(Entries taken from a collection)
►
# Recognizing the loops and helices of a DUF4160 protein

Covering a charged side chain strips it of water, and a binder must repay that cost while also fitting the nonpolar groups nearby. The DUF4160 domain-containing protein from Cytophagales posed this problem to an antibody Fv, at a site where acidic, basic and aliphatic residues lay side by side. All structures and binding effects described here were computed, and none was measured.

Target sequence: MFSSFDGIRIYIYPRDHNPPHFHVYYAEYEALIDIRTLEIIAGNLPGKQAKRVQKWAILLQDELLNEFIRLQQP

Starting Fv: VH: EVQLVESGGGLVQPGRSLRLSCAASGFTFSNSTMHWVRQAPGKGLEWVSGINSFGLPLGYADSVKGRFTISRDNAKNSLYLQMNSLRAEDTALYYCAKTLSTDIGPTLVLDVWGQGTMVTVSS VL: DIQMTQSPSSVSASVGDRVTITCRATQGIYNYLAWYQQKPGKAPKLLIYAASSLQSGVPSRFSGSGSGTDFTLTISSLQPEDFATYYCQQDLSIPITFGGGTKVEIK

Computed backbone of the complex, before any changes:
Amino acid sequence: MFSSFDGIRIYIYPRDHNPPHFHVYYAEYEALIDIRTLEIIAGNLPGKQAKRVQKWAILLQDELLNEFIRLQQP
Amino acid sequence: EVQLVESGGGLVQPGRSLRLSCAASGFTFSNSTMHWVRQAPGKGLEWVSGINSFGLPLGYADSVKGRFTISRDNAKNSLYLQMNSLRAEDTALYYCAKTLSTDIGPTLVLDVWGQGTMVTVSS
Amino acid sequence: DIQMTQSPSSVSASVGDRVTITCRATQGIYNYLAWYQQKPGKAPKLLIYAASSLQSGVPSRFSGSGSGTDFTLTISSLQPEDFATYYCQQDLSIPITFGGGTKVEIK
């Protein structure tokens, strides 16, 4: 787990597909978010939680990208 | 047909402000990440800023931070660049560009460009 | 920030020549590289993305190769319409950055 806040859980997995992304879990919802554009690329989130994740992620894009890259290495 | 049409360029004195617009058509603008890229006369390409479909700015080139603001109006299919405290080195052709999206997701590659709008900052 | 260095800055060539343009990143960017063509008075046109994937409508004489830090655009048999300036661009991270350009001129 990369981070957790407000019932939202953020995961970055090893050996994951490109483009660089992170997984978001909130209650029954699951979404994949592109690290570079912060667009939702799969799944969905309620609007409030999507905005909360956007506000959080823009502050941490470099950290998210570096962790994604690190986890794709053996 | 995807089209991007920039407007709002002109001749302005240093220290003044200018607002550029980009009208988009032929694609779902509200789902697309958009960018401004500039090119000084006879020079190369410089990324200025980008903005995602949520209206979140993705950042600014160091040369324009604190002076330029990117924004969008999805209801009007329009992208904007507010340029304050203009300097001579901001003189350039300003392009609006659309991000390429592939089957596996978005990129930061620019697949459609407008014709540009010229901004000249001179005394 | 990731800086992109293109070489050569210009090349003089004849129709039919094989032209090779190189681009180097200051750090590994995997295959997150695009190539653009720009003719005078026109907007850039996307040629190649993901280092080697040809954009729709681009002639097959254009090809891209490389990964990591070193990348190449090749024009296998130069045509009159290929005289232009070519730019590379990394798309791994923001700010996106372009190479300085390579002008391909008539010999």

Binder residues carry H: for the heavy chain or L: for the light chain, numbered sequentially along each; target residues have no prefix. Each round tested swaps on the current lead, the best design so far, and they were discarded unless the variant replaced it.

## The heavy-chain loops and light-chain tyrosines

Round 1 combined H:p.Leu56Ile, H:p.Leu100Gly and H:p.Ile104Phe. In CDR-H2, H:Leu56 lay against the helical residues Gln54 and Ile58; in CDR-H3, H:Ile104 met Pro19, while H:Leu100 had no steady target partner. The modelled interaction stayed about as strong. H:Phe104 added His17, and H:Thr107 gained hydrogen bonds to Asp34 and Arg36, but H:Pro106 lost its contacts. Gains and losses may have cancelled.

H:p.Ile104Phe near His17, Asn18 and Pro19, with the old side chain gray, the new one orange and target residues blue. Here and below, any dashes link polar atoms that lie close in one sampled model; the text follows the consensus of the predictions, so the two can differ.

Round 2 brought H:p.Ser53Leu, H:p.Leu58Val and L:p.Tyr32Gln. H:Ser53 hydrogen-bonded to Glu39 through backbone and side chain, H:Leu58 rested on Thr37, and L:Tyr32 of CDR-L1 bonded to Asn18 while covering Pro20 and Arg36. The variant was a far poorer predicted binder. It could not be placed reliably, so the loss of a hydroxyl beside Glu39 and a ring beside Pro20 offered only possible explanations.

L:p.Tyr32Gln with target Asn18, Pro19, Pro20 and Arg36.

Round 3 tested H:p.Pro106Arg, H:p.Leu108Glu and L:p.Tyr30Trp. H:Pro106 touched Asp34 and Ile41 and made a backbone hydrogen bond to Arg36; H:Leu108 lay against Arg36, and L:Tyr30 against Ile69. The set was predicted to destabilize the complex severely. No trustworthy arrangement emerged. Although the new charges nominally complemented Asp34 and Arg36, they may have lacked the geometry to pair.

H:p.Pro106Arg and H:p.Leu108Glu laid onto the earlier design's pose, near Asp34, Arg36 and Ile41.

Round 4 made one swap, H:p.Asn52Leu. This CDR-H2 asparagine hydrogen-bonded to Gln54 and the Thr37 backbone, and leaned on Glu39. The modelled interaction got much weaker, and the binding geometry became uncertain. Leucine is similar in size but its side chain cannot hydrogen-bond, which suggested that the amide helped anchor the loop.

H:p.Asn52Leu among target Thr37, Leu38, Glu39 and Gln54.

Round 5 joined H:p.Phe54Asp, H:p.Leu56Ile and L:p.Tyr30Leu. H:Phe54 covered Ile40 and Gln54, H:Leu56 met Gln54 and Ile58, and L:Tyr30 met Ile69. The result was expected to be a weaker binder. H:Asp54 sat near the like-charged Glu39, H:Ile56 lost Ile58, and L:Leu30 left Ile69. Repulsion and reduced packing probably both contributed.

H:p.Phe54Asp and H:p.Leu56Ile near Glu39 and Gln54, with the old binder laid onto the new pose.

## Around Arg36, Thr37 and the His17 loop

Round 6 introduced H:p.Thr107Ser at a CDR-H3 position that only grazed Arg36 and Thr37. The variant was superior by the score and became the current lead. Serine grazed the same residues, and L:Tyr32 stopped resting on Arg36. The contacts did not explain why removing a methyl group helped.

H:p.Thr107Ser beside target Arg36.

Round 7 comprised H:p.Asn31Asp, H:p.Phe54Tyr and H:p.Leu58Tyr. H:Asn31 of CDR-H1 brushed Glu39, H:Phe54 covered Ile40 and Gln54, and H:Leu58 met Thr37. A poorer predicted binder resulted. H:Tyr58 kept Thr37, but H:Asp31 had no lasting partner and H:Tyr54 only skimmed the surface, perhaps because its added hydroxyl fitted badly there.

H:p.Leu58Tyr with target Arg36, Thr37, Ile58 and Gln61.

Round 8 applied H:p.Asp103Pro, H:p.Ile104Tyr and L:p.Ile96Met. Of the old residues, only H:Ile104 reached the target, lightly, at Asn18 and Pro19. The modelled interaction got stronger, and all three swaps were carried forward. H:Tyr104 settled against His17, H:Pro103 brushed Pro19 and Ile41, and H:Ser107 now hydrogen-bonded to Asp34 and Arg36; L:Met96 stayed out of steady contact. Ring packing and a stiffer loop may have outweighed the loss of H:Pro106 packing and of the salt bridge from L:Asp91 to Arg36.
◄
# About this task:
Every entry is to be returned exactly, with nothing dropped.

# Answer to the exercise:
# Recognizing the loops and helices of a DUF4160 protein

Covering a charged side chain strips it of water, and a binder must repay that cost while also fitting the nonpolar groups nearby. The DUF4160 domain-containing protein from Cytophagales posed this problem to an antibody Fv, at a site where acidic, basic and aliphatic residues lay side by side. All structures and binding effects described here were computed, and none was measured.

Target sequence: MFSSFDGIRIYIYPRDHNPPHFHVYYAEYEALIDIRTLEIIAGNLPGKQAKRVQKWAILLQDELLNEFIRLQQP

Starting Fv: VH: EVQLVESGGGLVQPGRSLRLSCAASGFTFSNSTMHWVRQAPGKGLEWVSGINSFGLPLGYADSVKGRFTISRDNAKNSLYLQMNSLRAEDTALYYCAKTLSTDIGPTLVLDVWGQGTMVTVSS VL: DIQMTQSPSSVSASVGDRVTITCRATQGIYNYLAWYQQKPGKAPKLLIYAASSLQSGVPSRFSGSGSGTDFTLTISSLQPEDFATYYCQQDLSIPITFGGGTKVEIK

Computed backbone of the complex, before any changes:
Amino acid sequence: MFSSFDGIRIYIYPRDHNPPHFHVYYAEYEALIDIRTLEIIAGNLPGKQAKRVQKWAILLQDELLNEFIRLQQP
Amino acid sequence: EVQLVESGGGLVQPGRSLRLSCAASGFTFSNSTMHWVRQAPGKGLEWVSGINSFGLPLGYADSVKGRFTISRDNAKNSLYLQMNSLRAEDTALYYCAKTLSTDIGPTLVLDVWGQGTMVTVSS
Amino acid sequence: DIQMTQSPSSVSASVGDRVTITCRATQGIYNYLAWYQQKPGKAPKLLIYAASSLQSGVPSRFSGSGSGTDFTLTISSLQPEDFATYYCQQDLSIPITFGGGTKVEIK
């Protein structure tokens, strides 16, 4: 787990597909978010939680990208 | 047909402000990440800023931070660049560009460009 | 920030020549590289993305190769319409950055 806040859980997995992304879990919802554009690329989130994740992620894009890259290495 | 049409360029004195617009058509603008890229006369390409479909700015080139603001109006299919405290080195052709999206997701590659709008900052 | 260095800055060539343009990143960017063509008075046109994937409508004489830090655009048999300036661009991270350009001129 990369981070957790407000019932939202953020995961970055090893050996994951490109483009660089992170997984978001909130209650029954699951979404994949592109690290570079912060667009939702799969799944969905309620609007409030999507905005909360956007506000959080823009502050941490470099950290998210570096962790994604690190986890794709053996 | 995807089209991007920039407007709002002109001749302005240093220290003044200018607002550029980009009208988009032929694609779902509200789902697309958009960018401004500039090119000084006879020079190369410089990324200025980008903005995602949520209206979140993705950042600014160091040369324009604190002076330029990117924004969008999805209801009007329009992208904007507010340029304050203009300097001579901001003189350039300003392009609006659309991000390429592939089957596996978005990129930061620019697949459609407008014709540009010229901004000249001179005394 | 990731800086992109293109070489050569210009090349003089004849129709039919094989032209090779190189681009180097200051750090590994995997295959997150695009190539653009720009003719005078026109907007850039996307040629190649993901280092080697040809954009729709681009002639097959254009090809891209490389990964990591070193990348190449090749024009296998130069045509009159290929005289232009070519730019590379990394798309791994923001700010996106372009190479300085390579002008391909008539010999």

Binder residues carry H: for the heavy chain or L: for the light chain, numbered sequentially along each; target residues have no prefix. Each round tested swaps on the current lead, the best design so far, and they were discarded unless the variant replaced it.

## The heavy-chain loops and light-chain tyrosines

Round 1 combined H:p.Leu56Ile, H:p.Leu100Gly and H:p.Ile104Phe. In CDR-H2, H:Leu56 lay against the helical residues Gln54 and Ile58; in CDR-H3, H:Ile104 met Pro19, while H:Leu100 had no steady target partner. The modelled interaction stayed about as strong. H:Phe104 added His17, and H:Thr107 gained hydrogen bonds to Asp34 and Arg36, but H:Pro106 lost its contacts. Gains and losses may have cancelled.

H:p.Ile104Phe near His17, Asn18 and Pro19, with the old side chain gray, the new one orange and target residues blue. Here and below, any dashes link polar atoms that lie close in one sampled model; the text follows the consensus of the predictions, so the two can differ.

Round 2 brought H:p.Ser53Leu, H:p.Leu58Val and L:p.Tyr32Gln. H:Ser53 hydrogen-bonded to Glu39 through backbone and side chain, H:Leu58 rested on Thr37, and L:Tyr32 of CDR-L1 bonded to Asn18 while covering Pro20 and Arg36. The variant was a far poorer predicted binder. It could not be placed reliably, so the loss of a hydroxyl beside Glu39 and a ring beside Pro20 offered only possible explanations.

L:p.Tyr32Gln with target Asn18, Pro19, Pro20 and Arg36.

Round 3 tested H:p.Pro106Arg, H:p.Leu108Glu and L:p.Tyr30Trp. H:Pro106 touched Asp34 and Ile41 and made a backbone hydrogen bond to Arg36; H:Leu108 lay against Arg36, and L:Tyr30 against Ile69. The set was predicted to destabilize the complex severely. No trustworthy arrangement emerged. Although the new charges nominally complemented Asp34 and Arg36, they may have lacked the geometry to pair.

H:p.Pro106Arg and H:p.Leu108Glu laid onto the earlier design's pose, near Asp34, Arg36 and Ile41.

Round 4 made one swap, H:p.Asn52Leu. This CDR-H2 asparagine hydrogen-bonded to Gln54 and the Thr37 backbone, and leaned on Glu39. The modelled interaction got much weaker, and the binding geometry became uncertain. Leucine is similar in size but its side chain cannot hydrogen-bond, which suggested that the amide helped anchor the loop.

H:p.Asn52Leu among target Thr37, Leu38, Glu39 and Gln54.

Round 5 joined H:p.Phe54Asp, H:p.Leu56Ile and L:p.Tyr30Leu. H:Phe54 covered Ile40 and Gln54, H:Leu56 met Gln54 and Ile58, and L:Tyr30 met Ile69. The result was expected to be a weaker binder. H:Asp54 sat near the like-charged Glu39, H:Ile56 lost Ile58, and L:Leu30 left Ile69. Repulsion and reduced packing probably both contributed.

H:p.Phe54Asp and H:p.Leu56Ile near Glu39 and Gln54, with the old binder laid onto the new pose.

## Around Arg36, Thr37 and the His17 loop

Round 6 introduced H:p.Thr107Ser at a CDR-H3 position that only grazed Arg36 and Thr37. The variant was superior by the score and became the current lead. Serine grazed the same residues, and L:Tyr32 stopped resting on Arg36. The contacts did not explain why removing a methyl group helped.

H:p.Thr107Ser beside target Arg36.

Round 7 comprised H:p.Asn31Asp, H:p.Phe54Tyr and H:p.Leu58Tyr. H:Asn31 of CDR-H1 brushed Glu39, H:Phe54 covered Ile40 and Gln54, and H:Leu58 met Thr37. A poorer predicted binder resulted. H:Tyr58 kept Thr37, but H:Asp31 had no lasting partner and H:Tyr54 only skimmed the surface, perhaps because its added hydroxyl fitted badly there.

H:p.Leu58Tyr with target Arg36, Thr37, Ile58 and Gln61.

Round 8 applied H:p.Asp103Pro, H:p.Ile104Tyr and L:p.Ile96Met. Of the old residues, only H:Ile104 reached the target, lightly, at Asn18 and Pro19. The modelled interaction got stronger, and all three swaps were carried forward. H:Tyr104 settled against His17, H:Pro103 brushed Pro19 and Ile41, and H:Ser107 now hydrogen-bonded to Asp34 and Arg36; L:Met96 stayed out of steady contact. Ring packing and a stiffer loop may have outweighed the loss of H:Pro106 packing and of the salt bridge from L:Asp91 to Arg36.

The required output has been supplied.